#### Exercise description:
The exercise calls for the lines from the one containing "The mutation is" to the end of the data below to be output exactly, pictures excluded.

#### Extracted records:
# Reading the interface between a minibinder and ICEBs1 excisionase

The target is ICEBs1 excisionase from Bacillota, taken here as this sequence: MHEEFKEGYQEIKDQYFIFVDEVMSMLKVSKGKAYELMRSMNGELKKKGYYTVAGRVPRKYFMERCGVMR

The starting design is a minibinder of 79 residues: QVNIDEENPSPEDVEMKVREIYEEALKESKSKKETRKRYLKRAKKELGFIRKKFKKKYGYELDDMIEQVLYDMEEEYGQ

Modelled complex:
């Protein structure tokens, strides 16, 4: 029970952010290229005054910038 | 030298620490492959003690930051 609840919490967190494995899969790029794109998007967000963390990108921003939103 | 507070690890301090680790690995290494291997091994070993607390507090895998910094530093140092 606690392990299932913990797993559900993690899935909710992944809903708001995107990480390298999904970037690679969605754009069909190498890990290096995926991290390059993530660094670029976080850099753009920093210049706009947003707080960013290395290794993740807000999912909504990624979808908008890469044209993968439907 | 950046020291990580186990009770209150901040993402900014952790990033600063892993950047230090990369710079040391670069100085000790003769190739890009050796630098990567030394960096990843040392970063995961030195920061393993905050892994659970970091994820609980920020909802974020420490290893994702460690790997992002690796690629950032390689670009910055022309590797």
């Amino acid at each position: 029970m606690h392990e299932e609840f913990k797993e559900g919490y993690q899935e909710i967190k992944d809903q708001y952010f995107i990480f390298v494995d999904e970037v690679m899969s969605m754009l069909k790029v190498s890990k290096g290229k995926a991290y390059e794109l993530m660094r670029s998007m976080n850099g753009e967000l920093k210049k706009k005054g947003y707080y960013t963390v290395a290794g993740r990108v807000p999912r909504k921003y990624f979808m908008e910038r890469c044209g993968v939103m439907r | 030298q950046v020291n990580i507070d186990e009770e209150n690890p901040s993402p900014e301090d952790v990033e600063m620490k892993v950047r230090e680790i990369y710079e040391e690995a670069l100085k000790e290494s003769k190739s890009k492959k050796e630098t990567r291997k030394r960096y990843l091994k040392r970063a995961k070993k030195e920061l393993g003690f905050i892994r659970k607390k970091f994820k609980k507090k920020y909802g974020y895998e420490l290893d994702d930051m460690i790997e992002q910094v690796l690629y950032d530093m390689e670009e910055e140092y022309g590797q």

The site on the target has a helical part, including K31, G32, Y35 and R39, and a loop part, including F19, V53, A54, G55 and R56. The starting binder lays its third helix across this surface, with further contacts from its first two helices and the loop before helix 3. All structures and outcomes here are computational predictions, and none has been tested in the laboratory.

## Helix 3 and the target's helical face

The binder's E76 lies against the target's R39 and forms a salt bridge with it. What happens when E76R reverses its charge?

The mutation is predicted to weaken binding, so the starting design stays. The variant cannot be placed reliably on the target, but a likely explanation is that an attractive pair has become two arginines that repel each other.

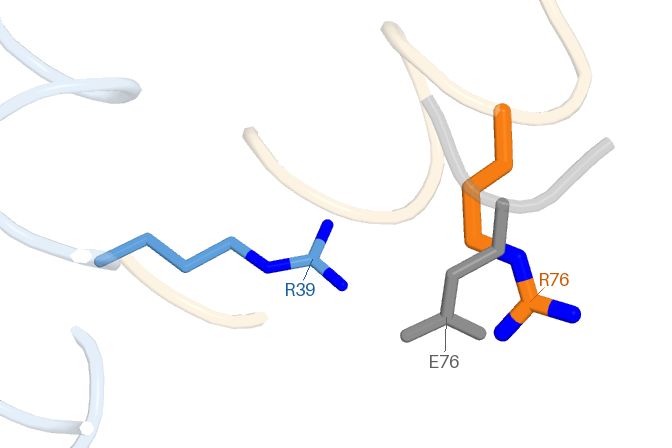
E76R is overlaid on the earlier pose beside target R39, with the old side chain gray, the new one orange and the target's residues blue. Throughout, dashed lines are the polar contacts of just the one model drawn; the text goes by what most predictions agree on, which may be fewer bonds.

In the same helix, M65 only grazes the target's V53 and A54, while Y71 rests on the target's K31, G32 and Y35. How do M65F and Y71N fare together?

#### Exercise answer:
The mutation is predicted to weaken binding, so the starting design stays. The variant cannot be placed reliably on the target, but a likely explanation is that an attractive pair has become two arginines that repel each other.

E76R is overlaid on the earlier pose beside target R39, with the old side chain gray, the new one orange and the target's residues blue. Throughout, dashed lines are the polar contacts of just the one model drawn; the text goes by what most predictions agree on, which may be fewer bonds.

In the same helix, M65 only grazes the target's V53 and A54, while Y71 rests on the target's K31, G32 and Y35. How do M65F and Y71N fare together?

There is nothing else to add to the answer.